• _SOURCE RECORDS_
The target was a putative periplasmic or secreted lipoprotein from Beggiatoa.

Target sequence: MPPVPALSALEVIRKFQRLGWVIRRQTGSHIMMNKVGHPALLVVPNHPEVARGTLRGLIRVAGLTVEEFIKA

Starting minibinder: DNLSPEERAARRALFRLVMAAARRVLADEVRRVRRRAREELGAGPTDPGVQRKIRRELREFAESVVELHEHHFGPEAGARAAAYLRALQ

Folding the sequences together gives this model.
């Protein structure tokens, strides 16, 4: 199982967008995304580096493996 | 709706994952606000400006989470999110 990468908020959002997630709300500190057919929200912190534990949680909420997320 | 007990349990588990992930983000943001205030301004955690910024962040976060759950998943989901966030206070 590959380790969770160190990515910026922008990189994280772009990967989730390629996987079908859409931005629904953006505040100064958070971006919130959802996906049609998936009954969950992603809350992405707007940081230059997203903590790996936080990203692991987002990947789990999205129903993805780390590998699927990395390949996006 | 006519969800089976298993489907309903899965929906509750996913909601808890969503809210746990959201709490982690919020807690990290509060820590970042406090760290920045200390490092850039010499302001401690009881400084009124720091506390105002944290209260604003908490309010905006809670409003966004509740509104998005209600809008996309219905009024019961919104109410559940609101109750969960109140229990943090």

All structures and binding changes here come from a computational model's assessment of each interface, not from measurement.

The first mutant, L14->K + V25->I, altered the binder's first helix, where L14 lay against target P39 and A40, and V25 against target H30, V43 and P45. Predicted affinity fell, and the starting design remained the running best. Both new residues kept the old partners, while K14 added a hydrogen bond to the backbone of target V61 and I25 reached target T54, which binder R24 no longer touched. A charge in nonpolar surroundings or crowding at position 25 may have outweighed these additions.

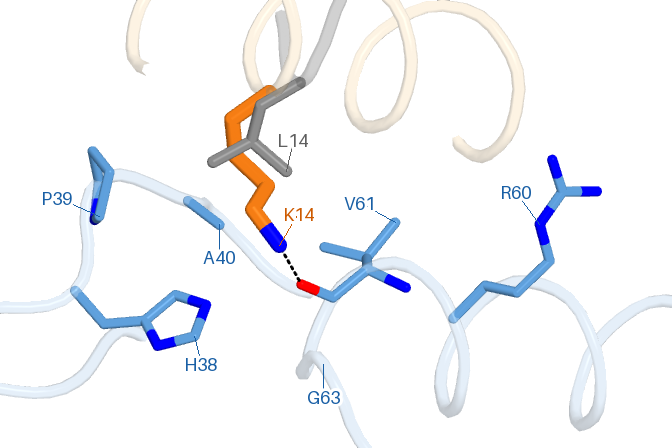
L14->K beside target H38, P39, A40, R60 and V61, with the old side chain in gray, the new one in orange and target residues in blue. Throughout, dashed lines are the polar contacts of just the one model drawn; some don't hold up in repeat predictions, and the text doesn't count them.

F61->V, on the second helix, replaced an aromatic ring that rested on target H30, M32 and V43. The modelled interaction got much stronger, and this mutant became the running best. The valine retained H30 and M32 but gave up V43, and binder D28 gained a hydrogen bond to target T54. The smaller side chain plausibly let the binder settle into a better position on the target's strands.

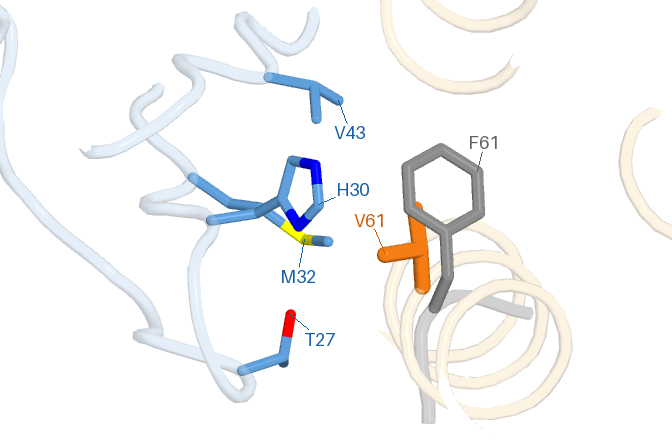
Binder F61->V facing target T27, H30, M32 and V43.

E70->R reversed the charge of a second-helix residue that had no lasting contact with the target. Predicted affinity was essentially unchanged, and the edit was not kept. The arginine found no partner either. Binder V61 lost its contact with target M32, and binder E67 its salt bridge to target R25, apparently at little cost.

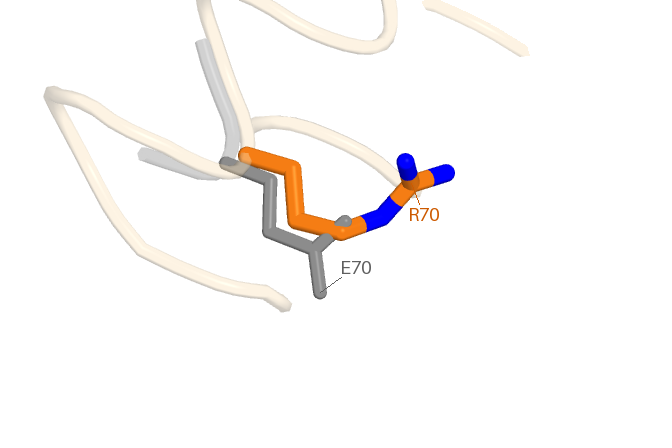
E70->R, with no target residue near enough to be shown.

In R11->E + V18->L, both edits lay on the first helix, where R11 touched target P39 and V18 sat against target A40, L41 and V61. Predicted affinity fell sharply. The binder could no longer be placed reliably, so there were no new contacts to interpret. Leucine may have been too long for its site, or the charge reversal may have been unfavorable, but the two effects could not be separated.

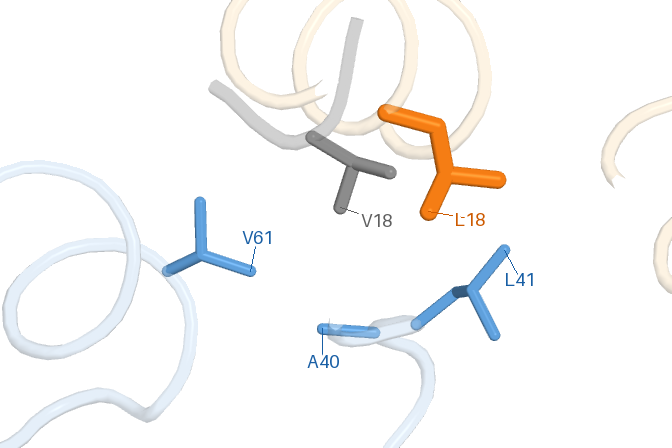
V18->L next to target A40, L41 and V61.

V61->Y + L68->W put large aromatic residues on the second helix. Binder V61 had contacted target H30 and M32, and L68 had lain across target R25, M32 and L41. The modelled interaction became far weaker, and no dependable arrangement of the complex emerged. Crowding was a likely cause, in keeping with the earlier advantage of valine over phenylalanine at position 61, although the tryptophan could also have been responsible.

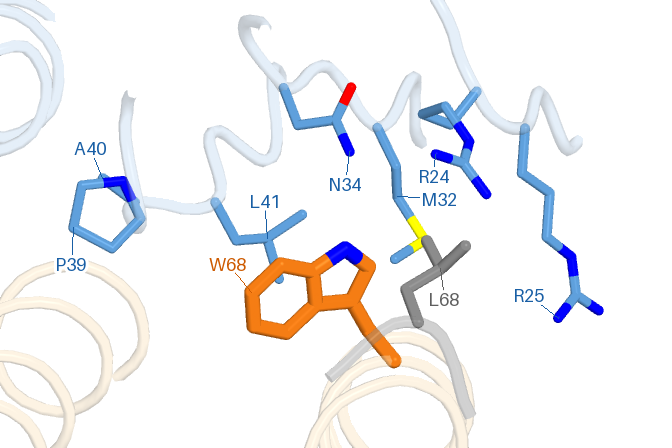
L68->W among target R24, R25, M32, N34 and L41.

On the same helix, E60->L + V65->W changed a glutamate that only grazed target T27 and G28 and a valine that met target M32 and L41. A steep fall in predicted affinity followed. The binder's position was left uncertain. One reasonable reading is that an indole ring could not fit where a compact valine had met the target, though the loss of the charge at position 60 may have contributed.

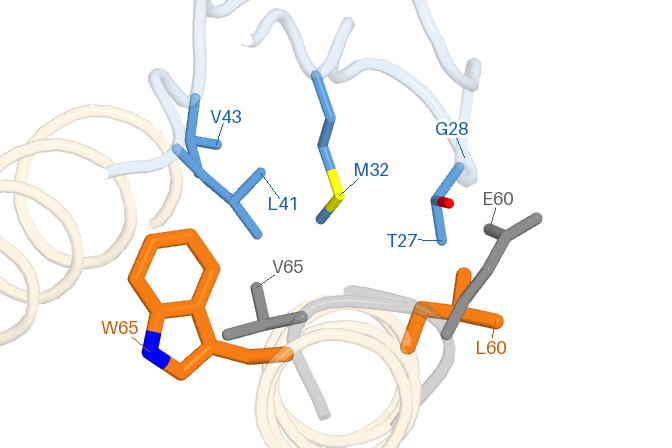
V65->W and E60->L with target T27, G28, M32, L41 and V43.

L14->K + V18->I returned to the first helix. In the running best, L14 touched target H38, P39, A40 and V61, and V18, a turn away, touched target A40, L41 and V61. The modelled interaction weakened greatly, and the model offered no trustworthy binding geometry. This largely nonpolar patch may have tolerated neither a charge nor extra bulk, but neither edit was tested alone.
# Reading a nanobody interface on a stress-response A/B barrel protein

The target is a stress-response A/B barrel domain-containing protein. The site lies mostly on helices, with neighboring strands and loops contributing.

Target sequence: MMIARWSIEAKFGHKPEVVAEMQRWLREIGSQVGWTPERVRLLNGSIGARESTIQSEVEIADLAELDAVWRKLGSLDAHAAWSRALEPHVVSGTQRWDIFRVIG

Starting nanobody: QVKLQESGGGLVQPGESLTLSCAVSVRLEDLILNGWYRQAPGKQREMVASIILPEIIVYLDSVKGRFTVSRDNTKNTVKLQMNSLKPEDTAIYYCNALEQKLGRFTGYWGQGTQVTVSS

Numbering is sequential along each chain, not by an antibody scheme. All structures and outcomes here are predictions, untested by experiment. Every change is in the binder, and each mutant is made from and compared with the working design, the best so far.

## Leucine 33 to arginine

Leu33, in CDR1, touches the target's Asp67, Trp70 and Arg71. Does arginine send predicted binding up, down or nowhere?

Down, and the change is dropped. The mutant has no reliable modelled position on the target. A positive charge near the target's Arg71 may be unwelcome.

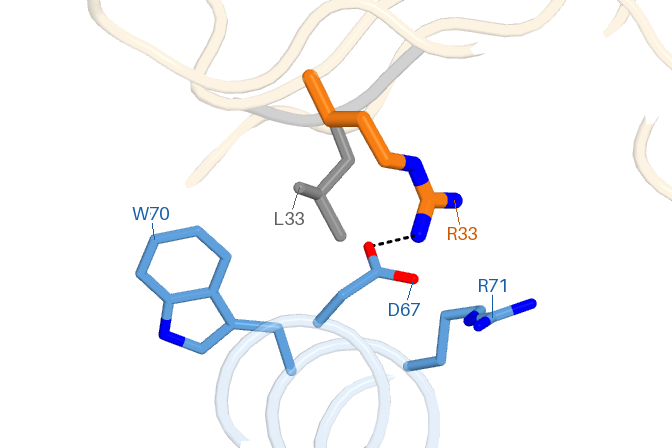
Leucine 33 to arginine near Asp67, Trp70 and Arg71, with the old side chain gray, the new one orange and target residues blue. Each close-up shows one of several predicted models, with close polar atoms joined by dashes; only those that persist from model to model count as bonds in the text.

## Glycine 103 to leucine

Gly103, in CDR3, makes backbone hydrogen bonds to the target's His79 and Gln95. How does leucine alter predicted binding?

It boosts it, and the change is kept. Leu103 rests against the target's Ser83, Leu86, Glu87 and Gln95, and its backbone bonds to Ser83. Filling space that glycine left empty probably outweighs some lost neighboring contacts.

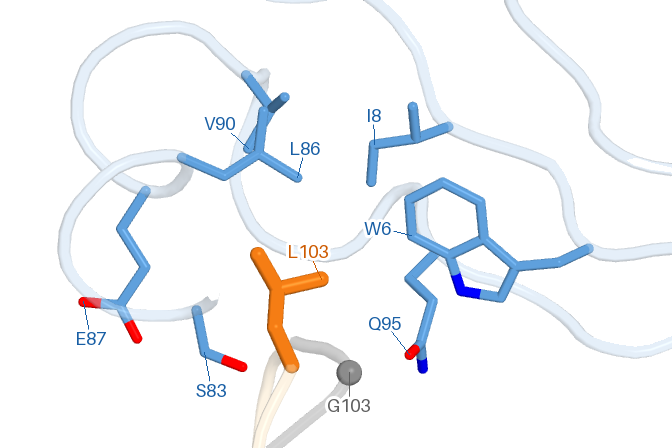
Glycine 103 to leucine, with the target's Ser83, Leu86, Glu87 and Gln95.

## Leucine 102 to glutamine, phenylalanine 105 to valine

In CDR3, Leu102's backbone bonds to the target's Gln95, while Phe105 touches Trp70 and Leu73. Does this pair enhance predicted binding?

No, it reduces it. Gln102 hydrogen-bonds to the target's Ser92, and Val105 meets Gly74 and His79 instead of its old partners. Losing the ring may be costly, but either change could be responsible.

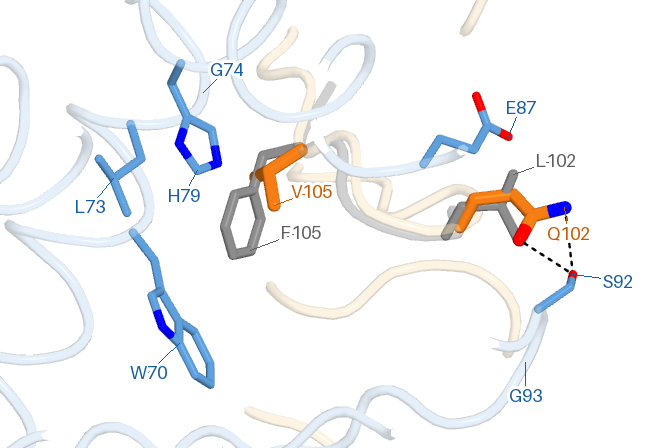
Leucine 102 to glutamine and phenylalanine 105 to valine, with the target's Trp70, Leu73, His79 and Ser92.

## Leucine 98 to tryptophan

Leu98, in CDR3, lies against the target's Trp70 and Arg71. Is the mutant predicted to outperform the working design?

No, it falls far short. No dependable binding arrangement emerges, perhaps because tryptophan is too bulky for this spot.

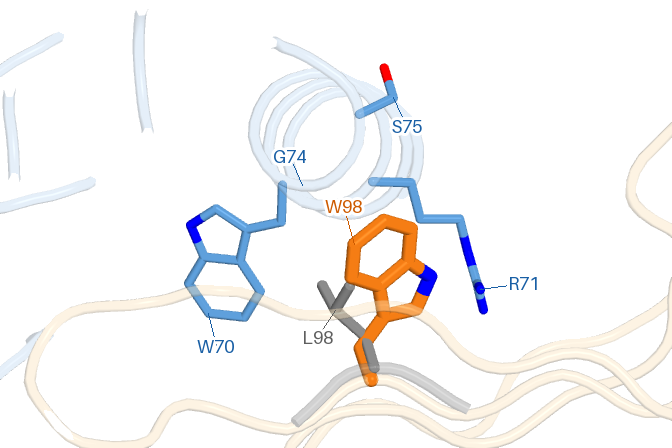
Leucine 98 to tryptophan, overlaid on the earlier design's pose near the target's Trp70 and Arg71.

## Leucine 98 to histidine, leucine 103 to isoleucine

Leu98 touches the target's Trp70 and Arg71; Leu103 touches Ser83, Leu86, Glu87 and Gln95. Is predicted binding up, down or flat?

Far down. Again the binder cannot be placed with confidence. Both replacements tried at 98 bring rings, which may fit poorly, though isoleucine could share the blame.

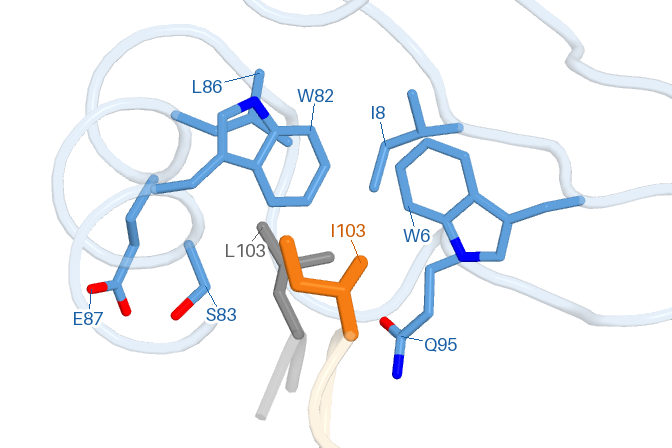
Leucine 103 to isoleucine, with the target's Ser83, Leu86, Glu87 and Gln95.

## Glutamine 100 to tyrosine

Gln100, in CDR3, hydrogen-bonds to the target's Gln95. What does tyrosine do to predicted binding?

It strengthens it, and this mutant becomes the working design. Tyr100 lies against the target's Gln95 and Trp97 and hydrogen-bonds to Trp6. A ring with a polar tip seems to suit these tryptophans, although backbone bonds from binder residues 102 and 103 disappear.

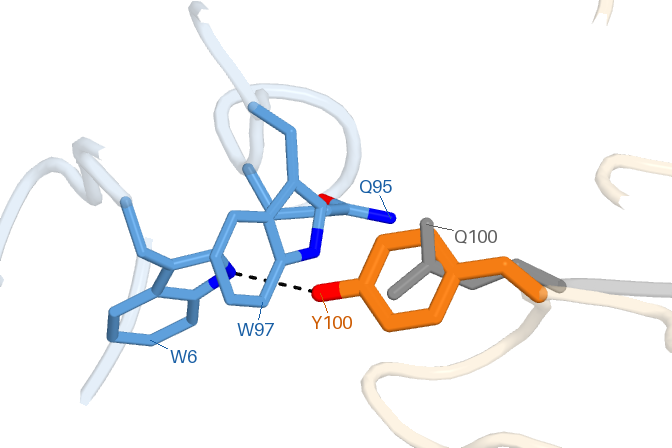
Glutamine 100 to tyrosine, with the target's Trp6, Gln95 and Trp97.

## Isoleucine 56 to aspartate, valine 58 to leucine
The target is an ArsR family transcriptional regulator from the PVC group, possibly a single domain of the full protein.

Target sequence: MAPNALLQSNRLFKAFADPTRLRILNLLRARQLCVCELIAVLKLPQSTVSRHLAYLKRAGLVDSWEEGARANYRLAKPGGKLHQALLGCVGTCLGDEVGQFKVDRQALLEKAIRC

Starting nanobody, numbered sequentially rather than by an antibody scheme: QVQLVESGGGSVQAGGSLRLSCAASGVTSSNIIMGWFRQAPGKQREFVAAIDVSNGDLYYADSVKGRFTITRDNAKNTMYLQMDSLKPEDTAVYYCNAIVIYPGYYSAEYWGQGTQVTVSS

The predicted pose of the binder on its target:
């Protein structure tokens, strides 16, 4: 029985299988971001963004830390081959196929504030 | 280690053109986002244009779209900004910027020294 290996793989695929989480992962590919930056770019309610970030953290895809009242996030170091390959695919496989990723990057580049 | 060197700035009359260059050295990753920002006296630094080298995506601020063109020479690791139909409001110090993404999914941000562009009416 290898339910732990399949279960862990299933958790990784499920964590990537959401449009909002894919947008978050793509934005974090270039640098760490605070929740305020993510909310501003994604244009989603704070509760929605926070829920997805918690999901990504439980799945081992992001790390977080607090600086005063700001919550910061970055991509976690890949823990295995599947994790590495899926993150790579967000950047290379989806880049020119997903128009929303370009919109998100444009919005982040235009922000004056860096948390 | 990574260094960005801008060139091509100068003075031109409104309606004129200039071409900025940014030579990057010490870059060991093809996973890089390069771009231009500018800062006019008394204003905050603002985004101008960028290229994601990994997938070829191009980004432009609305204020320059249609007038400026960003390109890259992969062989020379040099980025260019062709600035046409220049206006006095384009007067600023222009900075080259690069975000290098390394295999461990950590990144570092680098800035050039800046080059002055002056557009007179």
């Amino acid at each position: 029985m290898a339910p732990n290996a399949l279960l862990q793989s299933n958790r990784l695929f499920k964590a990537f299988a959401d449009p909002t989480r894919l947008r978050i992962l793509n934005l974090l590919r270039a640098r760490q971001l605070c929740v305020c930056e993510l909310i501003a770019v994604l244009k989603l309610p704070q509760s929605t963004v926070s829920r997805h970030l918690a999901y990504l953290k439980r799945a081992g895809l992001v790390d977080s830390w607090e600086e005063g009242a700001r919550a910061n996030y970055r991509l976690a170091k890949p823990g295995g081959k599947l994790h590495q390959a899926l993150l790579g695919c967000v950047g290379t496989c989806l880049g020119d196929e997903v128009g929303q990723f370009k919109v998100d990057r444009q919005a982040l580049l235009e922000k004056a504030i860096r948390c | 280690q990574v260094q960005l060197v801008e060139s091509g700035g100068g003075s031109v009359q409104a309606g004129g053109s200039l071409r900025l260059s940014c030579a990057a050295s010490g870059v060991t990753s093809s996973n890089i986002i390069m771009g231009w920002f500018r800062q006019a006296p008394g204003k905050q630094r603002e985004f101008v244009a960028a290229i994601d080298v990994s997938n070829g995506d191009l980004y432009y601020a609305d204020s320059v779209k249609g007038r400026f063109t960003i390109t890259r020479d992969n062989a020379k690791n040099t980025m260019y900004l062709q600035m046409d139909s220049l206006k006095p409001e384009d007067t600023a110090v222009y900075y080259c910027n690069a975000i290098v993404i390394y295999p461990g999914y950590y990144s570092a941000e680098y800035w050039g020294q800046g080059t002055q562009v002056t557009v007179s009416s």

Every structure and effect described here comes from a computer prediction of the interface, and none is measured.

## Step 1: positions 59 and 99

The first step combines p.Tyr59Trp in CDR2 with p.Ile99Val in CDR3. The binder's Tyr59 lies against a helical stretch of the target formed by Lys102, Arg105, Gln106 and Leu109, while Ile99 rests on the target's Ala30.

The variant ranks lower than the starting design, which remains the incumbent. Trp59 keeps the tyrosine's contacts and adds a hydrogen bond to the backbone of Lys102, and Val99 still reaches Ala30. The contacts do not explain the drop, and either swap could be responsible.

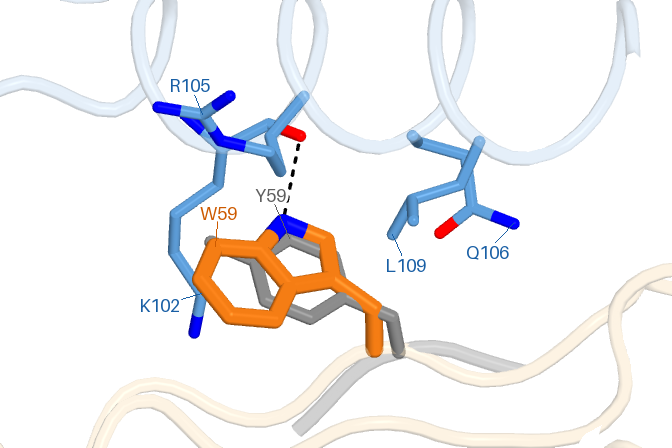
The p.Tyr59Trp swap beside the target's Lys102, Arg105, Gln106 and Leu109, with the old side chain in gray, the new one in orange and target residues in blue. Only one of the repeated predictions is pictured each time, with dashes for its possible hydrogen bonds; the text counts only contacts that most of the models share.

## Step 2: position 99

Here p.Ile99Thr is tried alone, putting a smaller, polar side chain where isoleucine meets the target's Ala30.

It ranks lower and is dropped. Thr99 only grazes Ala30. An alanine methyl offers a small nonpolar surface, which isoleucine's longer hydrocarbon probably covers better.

• _TASK ITEM_
Lines from the start of the records through the one containing "Folding the sequences" are what should be retyped, exactly and in full, both ends included.

• _ANSWER TO THIS PROBLEM_
The target was a putative periplasmic or secreted lipoprotein from Beggiatoa.

Target sequence: MPPVPALSALEVIRKFQRLGWVIRRQTGSHIMMNKVGHPALLVVPNHPEVARGTLRGLIRVAGLTVEEFIKA

Starting minibinder: DNLSPEERAARRALFRLVMAAARRVLADEVRRVRRRAREELGAGPTDPGVQRKIRRELREFAESVVELHEHHFGPEAGARAAAYLRALQ

Folding the sequences together gives this model.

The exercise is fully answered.